RNC, I think our population is above the 35m mark at this stage but your point is still valid.
Toyonda operations in Ontario are non-union.
@oboylepr…All B.S. aside,if we lose the Oshawa plant its going to hurt an already hurting Ontario.
Just like in the U.S.,bailing out GM, wasn’t the most popular political move. GM has a certain obligation here.
My guess,for what its worth. The consolidated plant is gone. I do however see the Flex plant here for quite sometime.
I do hope you’re right Mikey, Merry Christmas!
You to, oboy.
Yes both Honda in Alliston in Ontario and Toyota in Cambridge and Woodstock are not Union plants!

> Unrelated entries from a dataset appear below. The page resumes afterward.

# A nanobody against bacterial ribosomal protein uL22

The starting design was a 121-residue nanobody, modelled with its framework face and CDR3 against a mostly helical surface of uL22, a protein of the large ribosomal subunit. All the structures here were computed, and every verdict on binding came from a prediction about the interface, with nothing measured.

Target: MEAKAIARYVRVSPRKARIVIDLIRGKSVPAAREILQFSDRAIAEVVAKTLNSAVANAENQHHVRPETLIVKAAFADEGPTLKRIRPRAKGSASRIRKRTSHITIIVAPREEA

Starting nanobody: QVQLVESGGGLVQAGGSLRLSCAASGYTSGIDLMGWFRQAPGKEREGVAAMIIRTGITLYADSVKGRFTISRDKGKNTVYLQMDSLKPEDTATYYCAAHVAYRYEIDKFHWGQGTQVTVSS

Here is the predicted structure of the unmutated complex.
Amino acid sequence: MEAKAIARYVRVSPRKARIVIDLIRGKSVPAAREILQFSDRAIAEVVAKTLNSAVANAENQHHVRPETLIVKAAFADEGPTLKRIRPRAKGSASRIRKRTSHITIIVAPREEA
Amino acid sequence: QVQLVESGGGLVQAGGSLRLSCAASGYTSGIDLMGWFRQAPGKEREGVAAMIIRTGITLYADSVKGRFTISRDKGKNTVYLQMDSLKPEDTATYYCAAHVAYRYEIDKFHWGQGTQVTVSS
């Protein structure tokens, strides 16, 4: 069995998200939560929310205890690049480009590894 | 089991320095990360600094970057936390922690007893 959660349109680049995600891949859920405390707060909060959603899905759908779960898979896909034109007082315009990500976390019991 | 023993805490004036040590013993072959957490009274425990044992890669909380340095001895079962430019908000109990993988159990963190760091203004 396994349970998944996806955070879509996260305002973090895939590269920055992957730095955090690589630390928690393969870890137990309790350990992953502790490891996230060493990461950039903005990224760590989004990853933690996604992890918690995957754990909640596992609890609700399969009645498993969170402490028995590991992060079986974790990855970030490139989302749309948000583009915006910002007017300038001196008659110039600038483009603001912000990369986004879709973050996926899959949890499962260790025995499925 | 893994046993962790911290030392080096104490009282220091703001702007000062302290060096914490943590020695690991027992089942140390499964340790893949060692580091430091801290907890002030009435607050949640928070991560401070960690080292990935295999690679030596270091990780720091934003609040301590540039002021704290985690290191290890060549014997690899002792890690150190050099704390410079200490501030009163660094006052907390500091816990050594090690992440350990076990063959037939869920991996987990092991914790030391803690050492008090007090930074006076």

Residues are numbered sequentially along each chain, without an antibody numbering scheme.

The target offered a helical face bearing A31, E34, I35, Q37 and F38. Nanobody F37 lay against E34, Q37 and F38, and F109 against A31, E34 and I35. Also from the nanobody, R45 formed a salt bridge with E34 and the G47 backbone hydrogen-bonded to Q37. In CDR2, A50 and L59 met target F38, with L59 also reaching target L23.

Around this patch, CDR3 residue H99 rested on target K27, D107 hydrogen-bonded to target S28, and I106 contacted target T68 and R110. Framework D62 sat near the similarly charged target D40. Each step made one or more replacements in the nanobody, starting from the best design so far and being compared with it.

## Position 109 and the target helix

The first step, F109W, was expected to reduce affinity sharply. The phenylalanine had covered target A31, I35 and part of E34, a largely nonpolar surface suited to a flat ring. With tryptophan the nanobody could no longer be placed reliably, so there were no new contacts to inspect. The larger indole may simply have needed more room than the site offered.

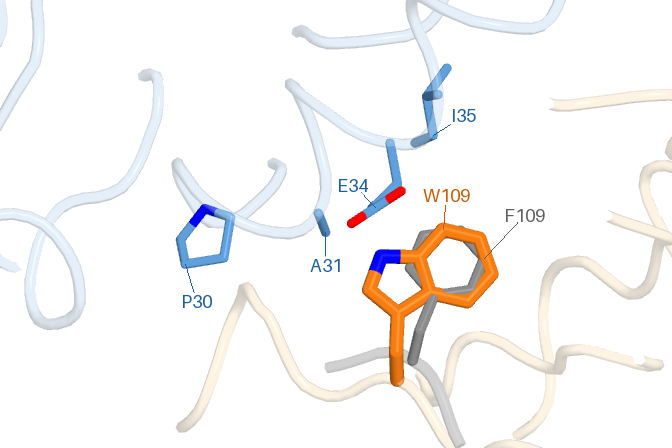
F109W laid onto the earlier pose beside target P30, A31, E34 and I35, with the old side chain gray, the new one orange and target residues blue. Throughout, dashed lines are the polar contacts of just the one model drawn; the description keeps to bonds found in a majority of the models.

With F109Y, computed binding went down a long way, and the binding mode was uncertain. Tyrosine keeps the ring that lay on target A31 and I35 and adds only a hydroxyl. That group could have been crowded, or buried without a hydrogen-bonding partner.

And these plants have no Pension obiligations either.
You’re right. And I’ll bet the employees are that much happier for it, not having to deal with a union and the constant threat of strikes, plant closures, etc.

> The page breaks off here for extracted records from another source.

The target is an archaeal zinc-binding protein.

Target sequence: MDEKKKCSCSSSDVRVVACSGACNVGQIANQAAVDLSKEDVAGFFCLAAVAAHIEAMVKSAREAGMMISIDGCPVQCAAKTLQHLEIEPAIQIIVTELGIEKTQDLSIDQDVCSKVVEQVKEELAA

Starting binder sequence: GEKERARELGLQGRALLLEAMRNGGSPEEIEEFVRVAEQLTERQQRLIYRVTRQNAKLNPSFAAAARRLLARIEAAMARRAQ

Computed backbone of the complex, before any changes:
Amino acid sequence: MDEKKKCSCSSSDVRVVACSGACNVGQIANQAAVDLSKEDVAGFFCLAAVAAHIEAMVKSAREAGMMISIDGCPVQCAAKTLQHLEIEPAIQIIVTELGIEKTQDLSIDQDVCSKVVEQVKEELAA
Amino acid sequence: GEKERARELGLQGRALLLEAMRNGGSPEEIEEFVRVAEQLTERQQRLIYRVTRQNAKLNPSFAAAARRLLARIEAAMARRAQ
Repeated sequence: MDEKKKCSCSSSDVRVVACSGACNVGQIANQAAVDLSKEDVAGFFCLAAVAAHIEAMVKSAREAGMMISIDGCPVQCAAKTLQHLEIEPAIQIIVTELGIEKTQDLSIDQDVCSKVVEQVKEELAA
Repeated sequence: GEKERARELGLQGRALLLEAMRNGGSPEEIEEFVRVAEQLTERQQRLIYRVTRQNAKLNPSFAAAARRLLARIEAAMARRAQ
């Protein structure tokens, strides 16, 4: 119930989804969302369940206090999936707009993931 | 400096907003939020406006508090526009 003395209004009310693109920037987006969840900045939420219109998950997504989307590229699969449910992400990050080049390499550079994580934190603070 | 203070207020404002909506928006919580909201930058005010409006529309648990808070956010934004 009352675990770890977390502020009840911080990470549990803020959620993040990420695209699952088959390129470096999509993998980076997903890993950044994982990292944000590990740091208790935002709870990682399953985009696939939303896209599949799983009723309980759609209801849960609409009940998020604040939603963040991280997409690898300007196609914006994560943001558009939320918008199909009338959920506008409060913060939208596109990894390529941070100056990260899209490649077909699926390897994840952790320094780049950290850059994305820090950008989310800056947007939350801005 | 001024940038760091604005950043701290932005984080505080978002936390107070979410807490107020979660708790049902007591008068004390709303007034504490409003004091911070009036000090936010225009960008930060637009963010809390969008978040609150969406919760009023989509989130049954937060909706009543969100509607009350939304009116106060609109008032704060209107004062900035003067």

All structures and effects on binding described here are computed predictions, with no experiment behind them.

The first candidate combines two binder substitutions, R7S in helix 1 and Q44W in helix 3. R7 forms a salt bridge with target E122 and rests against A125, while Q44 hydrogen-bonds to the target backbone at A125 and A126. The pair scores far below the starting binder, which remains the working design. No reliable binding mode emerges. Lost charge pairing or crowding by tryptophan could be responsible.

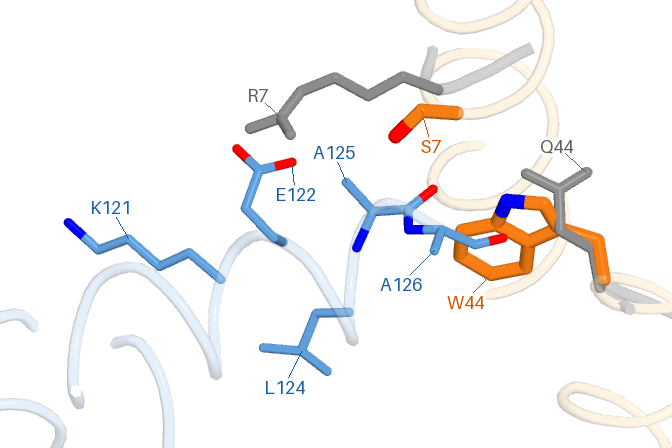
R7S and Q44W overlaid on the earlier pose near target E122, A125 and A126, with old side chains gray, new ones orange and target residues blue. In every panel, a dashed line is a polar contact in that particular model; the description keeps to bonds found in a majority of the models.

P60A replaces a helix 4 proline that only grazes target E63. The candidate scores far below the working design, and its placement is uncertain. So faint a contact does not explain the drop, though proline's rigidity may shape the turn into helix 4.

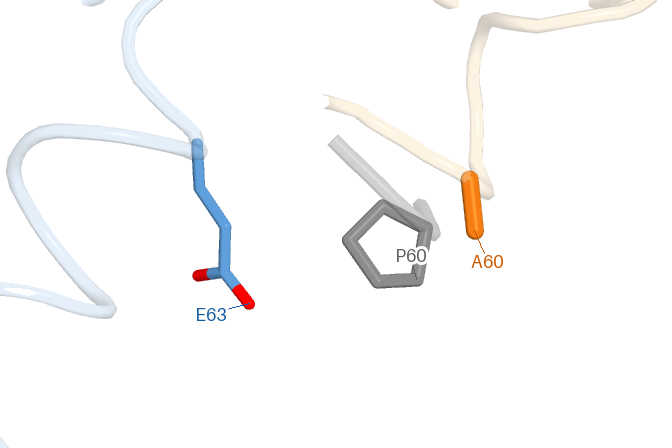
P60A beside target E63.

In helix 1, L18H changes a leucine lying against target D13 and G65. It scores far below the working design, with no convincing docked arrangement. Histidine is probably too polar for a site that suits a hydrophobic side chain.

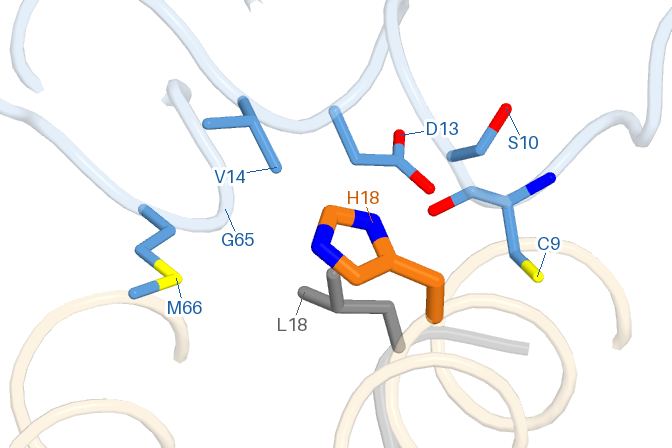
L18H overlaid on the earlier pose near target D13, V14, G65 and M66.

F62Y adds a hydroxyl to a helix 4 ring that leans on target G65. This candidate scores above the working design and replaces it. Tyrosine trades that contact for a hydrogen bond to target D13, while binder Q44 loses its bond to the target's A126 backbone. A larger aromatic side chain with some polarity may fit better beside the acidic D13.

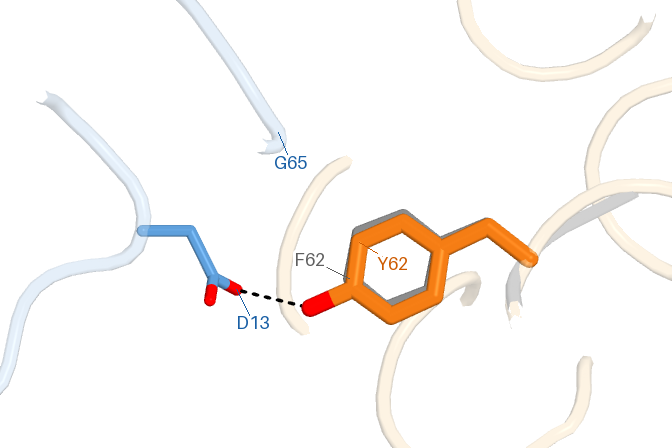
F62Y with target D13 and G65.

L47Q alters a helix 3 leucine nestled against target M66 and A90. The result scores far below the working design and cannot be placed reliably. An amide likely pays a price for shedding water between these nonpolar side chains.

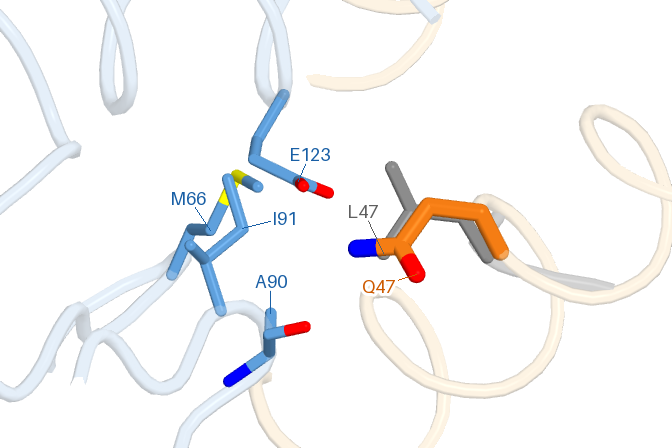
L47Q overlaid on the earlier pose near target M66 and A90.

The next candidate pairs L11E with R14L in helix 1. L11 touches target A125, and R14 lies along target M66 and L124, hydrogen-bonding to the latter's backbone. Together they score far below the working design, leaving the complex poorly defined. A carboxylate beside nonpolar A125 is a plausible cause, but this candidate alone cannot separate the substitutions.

Or having a pesky defined-benefit pension. Those things really suck.
Bludgeoning the automakers into accepting unaffordable contracts as the CAW did in the last negotiations is hastening the end of U.S. auto manufacturing in Canada. CAW disinformation touted the short term benefits and the unionistas ate it up.
The CEOs are not financial nincompoops. Long term they can’t and won’t pay the world’s highest auto assembly wages. Significantly Chrysler refused to institute a third Brampton plant shift. That’s a thousand long term jobs that won’t happen thanks to union shortsightedness and hubris.

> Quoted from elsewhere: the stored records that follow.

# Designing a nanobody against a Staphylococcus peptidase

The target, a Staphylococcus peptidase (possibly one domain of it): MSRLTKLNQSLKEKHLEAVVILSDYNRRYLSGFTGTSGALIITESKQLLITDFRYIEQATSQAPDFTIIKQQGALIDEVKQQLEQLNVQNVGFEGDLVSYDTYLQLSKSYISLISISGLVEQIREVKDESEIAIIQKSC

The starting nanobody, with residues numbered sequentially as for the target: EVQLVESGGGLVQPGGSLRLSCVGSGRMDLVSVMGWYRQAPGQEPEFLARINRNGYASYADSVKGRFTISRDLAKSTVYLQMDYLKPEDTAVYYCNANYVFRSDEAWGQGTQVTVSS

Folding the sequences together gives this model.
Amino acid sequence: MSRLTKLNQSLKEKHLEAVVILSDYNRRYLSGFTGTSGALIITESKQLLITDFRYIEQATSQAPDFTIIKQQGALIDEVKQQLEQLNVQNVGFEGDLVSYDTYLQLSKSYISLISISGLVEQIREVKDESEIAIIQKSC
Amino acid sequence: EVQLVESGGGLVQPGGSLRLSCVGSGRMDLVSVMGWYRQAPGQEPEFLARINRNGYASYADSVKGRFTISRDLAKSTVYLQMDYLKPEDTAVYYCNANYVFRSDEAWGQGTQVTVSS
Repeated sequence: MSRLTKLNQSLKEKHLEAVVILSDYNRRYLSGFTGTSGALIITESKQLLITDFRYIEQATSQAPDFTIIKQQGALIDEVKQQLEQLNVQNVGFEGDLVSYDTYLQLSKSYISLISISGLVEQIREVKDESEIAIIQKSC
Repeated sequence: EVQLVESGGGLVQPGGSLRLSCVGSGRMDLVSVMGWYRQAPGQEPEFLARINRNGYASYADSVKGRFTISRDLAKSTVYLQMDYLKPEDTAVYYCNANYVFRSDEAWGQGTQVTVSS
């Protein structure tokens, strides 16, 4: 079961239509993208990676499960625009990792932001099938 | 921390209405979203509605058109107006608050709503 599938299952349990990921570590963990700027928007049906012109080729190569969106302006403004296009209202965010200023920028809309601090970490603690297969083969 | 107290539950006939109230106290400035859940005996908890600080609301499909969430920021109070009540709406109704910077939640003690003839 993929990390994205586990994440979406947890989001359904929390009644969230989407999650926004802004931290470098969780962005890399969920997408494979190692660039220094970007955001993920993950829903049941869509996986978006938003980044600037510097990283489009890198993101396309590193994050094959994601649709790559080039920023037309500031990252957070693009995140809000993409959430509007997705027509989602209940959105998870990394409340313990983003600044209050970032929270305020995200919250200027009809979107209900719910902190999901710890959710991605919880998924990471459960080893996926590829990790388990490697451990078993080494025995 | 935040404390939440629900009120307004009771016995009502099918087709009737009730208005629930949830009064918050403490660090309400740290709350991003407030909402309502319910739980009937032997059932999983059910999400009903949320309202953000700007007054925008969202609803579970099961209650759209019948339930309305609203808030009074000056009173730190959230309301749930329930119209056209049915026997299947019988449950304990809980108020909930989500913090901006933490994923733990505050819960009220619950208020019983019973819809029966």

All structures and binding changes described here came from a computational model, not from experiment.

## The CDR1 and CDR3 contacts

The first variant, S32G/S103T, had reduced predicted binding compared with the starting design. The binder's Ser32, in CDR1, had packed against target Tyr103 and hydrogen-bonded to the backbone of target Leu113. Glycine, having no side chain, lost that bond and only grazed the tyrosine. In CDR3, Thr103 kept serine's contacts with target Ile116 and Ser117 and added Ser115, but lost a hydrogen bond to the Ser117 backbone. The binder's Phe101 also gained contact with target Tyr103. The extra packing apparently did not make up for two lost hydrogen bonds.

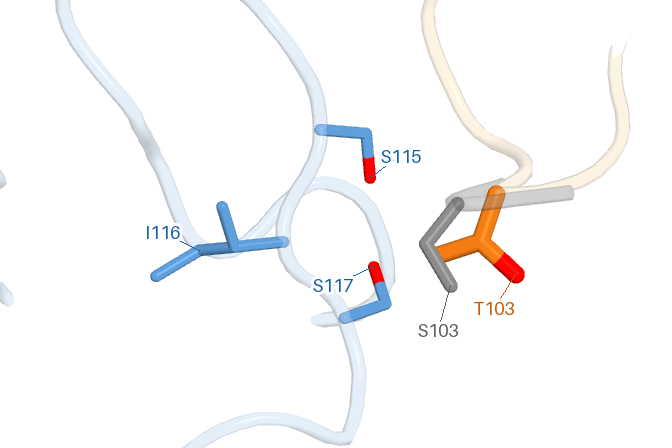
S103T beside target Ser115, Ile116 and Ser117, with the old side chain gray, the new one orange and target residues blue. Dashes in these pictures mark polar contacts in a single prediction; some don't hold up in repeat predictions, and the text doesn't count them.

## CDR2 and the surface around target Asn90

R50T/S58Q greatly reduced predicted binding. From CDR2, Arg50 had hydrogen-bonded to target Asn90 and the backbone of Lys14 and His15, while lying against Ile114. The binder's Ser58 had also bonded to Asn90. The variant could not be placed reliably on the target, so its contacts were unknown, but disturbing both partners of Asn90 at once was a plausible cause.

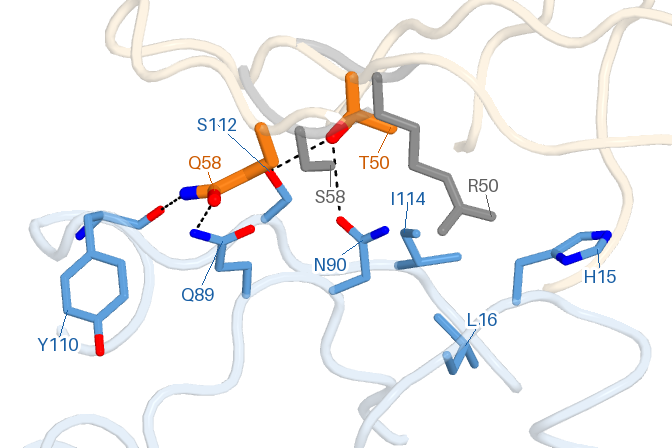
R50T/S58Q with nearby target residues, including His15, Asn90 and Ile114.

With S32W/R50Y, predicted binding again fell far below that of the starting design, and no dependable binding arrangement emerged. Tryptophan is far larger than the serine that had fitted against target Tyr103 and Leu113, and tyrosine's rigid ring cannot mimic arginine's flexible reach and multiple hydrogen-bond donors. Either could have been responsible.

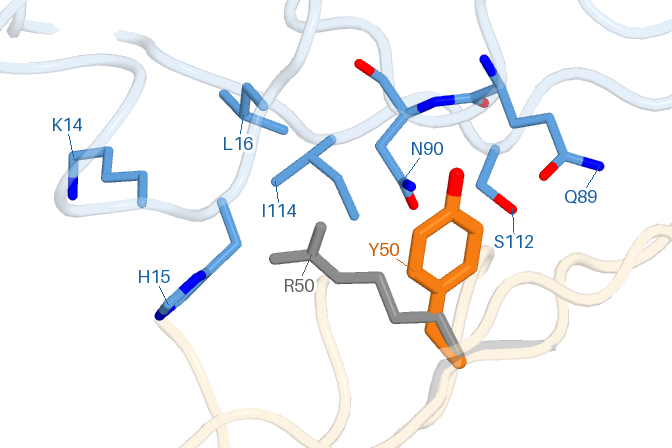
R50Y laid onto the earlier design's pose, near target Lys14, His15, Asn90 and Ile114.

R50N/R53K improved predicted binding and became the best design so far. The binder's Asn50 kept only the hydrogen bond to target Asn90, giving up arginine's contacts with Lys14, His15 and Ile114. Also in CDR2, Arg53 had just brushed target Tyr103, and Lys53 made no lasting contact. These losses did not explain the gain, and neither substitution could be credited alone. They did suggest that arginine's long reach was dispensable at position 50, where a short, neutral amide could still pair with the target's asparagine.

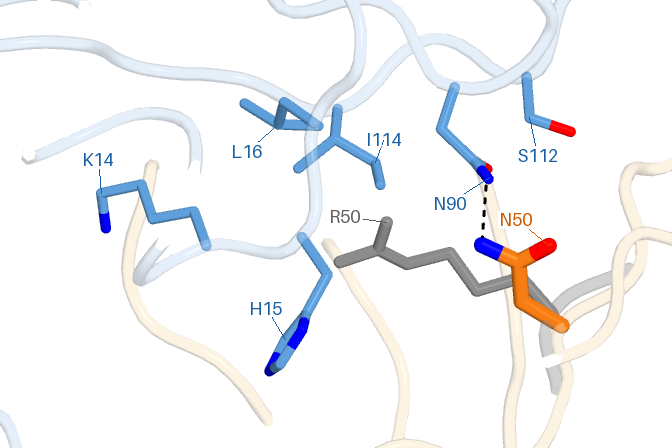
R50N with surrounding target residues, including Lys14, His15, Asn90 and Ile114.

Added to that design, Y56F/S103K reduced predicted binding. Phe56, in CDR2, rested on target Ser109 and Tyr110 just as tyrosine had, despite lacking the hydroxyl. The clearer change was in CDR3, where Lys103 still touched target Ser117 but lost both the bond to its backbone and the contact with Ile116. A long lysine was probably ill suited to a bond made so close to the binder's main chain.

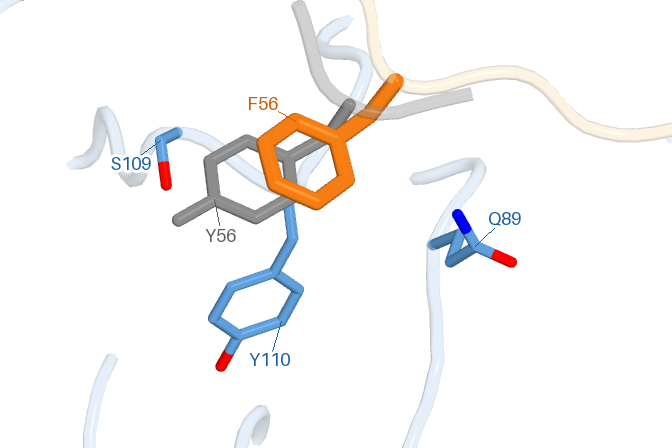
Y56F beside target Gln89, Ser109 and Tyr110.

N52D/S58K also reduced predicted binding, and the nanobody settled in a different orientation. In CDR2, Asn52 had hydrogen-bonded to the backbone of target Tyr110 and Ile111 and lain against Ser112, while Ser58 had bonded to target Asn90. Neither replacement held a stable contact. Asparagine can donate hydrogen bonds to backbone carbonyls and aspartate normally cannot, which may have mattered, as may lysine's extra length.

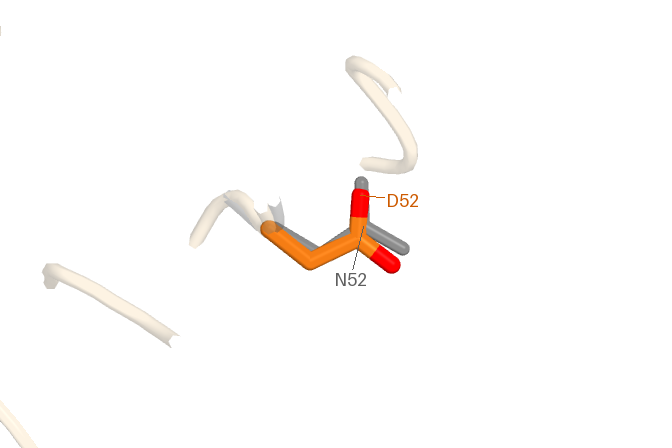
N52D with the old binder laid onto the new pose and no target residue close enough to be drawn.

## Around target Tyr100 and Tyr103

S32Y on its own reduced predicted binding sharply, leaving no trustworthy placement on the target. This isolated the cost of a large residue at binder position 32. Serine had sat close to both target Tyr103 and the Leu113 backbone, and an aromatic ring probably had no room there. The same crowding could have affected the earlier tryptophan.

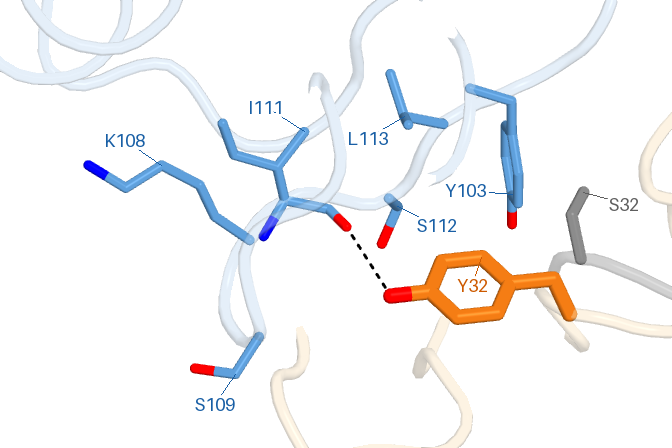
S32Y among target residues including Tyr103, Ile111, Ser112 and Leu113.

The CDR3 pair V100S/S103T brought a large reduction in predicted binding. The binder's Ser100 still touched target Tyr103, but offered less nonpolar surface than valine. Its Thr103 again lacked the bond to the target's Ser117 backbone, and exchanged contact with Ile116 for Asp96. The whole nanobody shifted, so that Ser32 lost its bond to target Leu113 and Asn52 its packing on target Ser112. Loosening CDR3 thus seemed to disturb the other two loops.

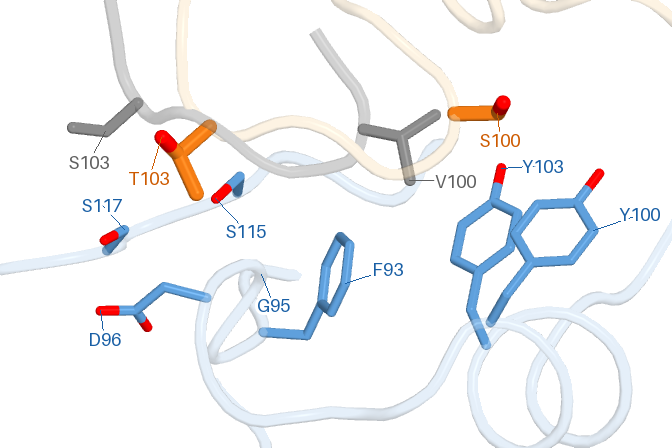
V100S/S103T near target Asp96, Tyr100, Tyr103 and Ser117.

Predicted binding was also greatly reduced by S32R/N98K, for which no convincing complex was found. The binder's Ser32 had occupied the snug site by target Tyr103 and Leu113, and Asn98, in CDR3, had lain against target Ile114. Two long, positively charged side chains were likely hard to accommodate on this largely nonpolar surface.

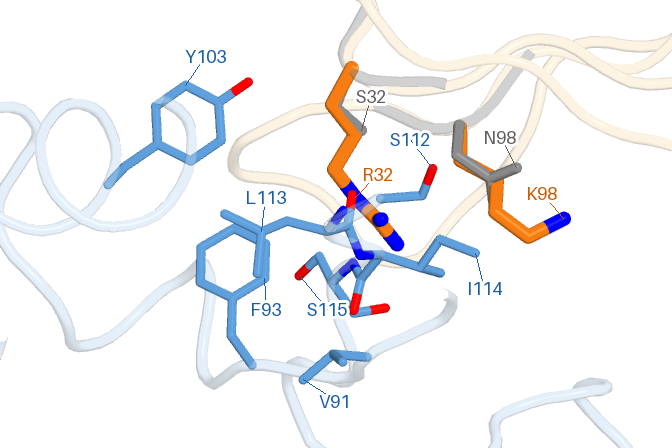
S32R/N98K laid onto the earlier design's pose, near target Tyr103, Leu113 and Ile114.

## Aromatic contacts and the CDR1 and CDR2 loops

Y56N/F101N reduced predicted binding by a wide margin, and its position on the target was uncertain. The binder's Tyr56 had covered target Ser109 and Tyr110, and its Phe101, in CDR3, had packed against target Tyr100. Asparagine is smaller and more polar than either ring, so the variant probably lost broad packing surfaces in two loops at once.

Are GM sales higher (percentage of market) in Canada? I’m guessing yes….I feel GM’s obiligation to Canada should reflect that.
The bailout….and the sentiments attached to it….will be playing out for a long time. But there won’t be a second helping….and I’m afraid that day is not too far away.
I am sympathetic to the workers, but not sympathetic to the CAW. For years they subsidized the leftist thugs at OCAP basically out of spite for the government…and other taxpayers. Maybe they should have focused their attention to keeping the plants open.
@Nick……As a former UAW/CAW {36 years} dues paying member. I couldn’t agree with you more.
Fact of the matter is, the vast majority of the membership are not supporters of the {Loony} left. However this fact is not recognized by the leadership.
The real problem remains that the Camaro is only good enough for a small niche:
People who were teens in the eighties who still think fondly of the mullet-wearing hockey-playing ac/dc-blasting disco-dancing cocaine-snorting smoking drunk-driving hairy-chested rockin Camaro drivers of the seventies.
Almost 100k vehicles is quite a niche.
@ Scott_314….Small niche? over 88,000 units sold in 2011?
What kind of people, drive what kind of cars? Do tell. Like,say a Camry, or a Tahoe. How about the BMW driving guy with the staggering loan/payments.
So the guy that sits behind a keyboard and insults a whole group of people, he doesn’t know? Whats he drive?
Whoa. If union wages keep declining non union wages will also decline. It will become a race for the bottom for everyone except those at the top who have mismanaged the industry into the ground yet still take home 10’s of millions of dollars in salary and bonuses.
Wages decline because of a surplus of labor. Labor is in surplus because our governments are in the hands of anti-business regimes. Blaming organized crime’s weakness for declining wages is like blaming farmers for a drought. It was their strength that contributed to wiping out the economy and destroying the value of labor.